Cholesterol itself is not bad for you. In fact, the body produces it naturally. It’s when the body gets too much cholesterol, often with help from your diet, that it becomes dangerous.
You should ideally aim to have your total cholesterol level less than 200 mg/dL and your LDL, or “bad,” cholesterol level less than 100 mg/dL. High cholesterol is categorized by total cholesterol levels that are 240 mg/dL and above, and LDL cholesterol levels that are 130 or higher mg/dL. HDL, or “good,” cholesterol helps to protect against heart disease, so the higher your number, the better. Levels less than 40 mg/dL can increase your overall risk of heart disease.
What Are Statins?
Statins are a commonly prescribed drug used to treat high cholesterol.
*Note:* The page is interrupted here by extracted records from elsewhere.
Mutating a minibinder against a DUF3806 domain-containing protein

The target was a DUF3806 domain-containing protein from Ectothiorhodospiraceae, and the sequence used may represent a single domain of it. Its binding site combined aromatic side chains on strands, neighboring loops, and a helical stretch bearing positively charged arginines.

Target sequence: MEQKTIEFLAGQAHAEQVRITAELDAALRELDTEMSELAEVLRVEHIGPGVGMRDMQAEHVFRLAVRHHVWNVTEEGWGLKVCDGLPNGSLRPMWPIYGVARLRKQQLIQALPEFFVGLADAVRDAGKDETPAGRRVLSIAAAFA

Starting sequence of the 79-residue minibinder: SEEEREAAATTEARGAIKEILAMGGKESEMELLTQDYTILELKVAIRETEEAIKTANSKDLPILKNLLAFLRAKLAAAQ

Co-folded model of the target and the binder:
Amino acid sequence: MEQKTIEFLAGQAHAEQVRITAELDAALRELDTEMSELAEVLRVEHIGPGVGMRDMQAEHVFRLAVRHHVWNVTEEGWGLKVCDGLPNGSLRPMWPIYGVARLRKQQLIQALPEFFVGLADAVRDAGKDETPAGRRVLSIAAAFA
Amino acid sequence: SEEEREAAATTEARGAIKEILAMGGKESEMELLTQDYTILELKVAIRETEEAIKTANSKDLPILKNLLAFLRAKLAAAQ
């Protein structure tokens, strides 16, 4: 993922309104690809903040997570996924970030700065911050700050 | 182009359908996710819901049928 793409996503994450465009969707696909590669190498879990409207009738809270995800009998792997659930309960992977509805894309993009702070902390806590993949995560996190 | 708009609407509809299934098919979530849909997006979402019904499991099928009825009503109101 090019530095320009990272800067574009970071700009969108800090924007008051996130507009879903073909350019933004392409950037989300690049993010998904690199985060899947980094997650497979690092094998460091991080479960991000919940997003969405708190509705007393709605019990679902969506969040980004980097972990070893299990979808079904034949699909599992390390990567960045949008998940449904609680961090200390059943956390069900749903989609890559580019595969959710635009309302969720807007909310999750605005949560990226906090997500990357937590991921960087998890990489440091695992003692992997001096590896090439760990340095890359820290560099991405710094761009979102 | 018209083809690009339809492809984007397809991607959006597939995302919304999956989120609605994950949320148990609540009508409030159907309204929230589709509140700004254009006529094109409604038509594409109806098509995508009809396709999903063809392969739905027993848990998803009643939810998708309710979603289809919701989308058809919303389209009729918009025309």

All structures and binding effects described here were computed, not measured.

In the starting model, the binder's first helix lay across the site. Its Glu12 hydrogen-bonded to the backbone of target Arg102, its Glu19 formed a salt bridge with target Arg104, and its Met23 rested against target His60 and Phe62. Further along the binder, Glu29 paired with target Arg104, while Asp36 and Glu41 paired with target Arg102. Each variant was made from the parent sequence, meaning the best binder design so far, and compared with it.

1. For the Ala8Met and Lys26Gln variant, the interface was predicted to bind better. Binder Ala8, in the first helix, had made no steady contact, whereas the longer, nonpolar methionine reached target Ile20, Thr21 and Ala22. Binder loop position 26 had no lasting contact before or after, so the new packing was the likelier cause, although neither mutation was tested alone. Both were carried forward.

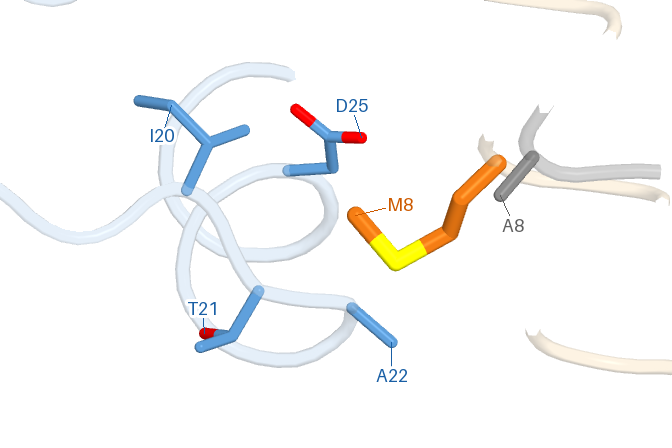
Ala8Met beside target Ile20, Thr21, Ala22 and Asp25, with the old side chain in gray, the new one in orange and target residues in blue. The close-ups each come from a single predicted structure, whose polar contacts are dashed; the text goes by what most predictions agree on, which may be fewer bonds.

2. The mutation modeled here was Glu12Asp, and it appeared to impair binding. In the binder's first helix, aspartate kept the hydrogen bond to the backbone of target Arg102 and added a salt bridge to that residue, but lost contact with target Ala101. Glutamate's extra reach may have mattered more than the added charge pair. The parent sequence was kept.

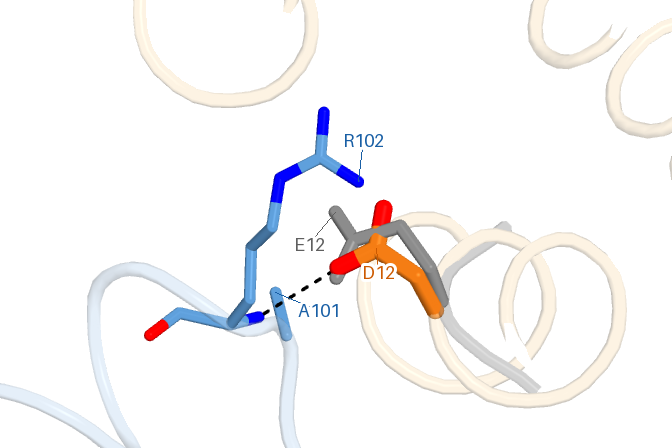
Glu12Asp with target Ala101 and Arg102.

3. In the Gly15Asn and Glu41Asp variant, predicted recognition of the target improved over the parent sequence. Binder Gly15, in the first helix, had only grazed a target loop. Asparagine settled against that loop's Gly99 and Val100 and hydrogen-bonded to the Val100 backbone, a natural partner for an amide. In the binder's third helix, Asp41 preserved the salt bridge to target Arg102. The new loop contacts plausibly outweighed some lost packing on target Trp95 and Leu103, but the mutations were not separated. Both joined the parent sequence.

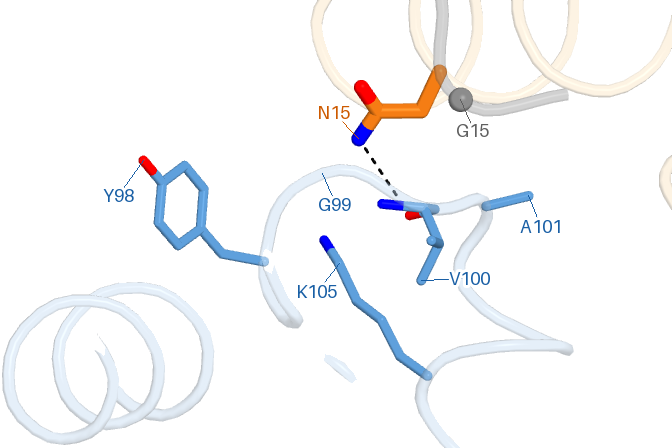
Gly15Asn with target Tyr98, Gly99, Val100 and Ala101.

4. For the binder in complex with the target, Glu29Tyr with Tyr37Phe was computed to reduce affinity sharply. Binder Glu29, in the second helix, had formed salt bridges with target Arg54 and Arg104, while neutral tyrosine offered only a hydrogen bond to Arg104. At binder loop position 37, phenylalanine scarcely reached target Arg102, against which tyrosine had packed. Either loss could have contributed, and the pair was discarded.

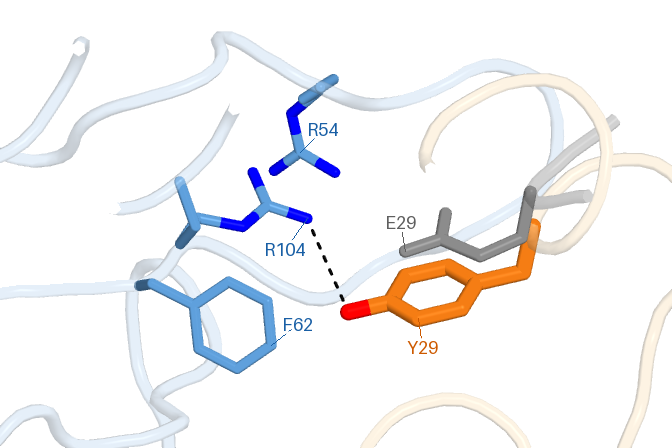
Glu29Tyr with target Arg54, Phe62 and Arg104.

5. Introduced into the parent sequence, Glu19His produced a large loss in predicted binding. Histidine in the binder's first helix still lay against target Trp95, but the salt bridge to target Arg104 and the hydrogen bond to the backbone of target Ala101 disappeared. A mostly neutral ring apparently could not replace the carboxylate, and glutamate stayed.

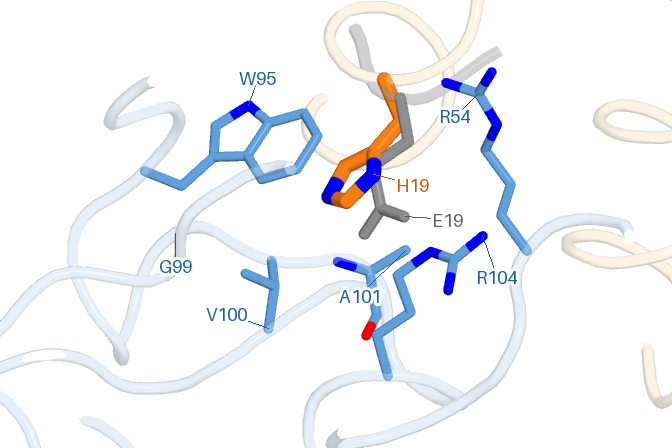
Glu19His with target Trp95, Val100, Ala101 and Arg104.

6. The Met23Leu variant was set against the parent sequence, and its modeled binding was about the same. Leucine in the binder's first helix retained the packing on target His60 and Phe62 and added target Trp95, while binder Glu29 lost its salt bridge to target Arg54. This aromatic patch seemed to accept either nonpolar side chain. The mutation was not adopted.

They work by blocking the enzyme that makes cholesterol in the body. In many cases, people treated with statins respond well and their cholesterol levels are lowered. In other instances, a person can develop statin intolerance, which can be dangerous.
What Are the Symptoms of Statin Intolerance?
Statin intolerance can occur when a person develops side effects from statin use. There are several different symptoms that you may experience. The most commonly experienced statin intolerance symptoms are muscle pains or cramps, which are also called myalgias.
You may experience muscle inflammation and an elevated marker of muscle injury called creatine kinase. You may experience these symptoms or similar ones while taking statins, but they may or may or may not be a result of the medication. Your doctor will conduct tests and get background information to find out for sure.
Statins can also cause liver and muscle toxicity. In severe cases, people have developed rhabdomyolysis. This is a rare condition in which muscle cells break down in the body. It causes severe muscle aches and weakness through your entire body, as well as dark or cola-colored urine. If this condition is not treated, it can lead to liver damage and even death.
How Is a Statin Intolerance Diagnosed?
Since statin intolerance can mimic other potential health problems, your doctor will take steps to diagnose you correctly. Your doctor may have you stop taking statins for a period of time and see if your symptoms stop. They will then slowly reintroduce the drug to see if your symptoms start again.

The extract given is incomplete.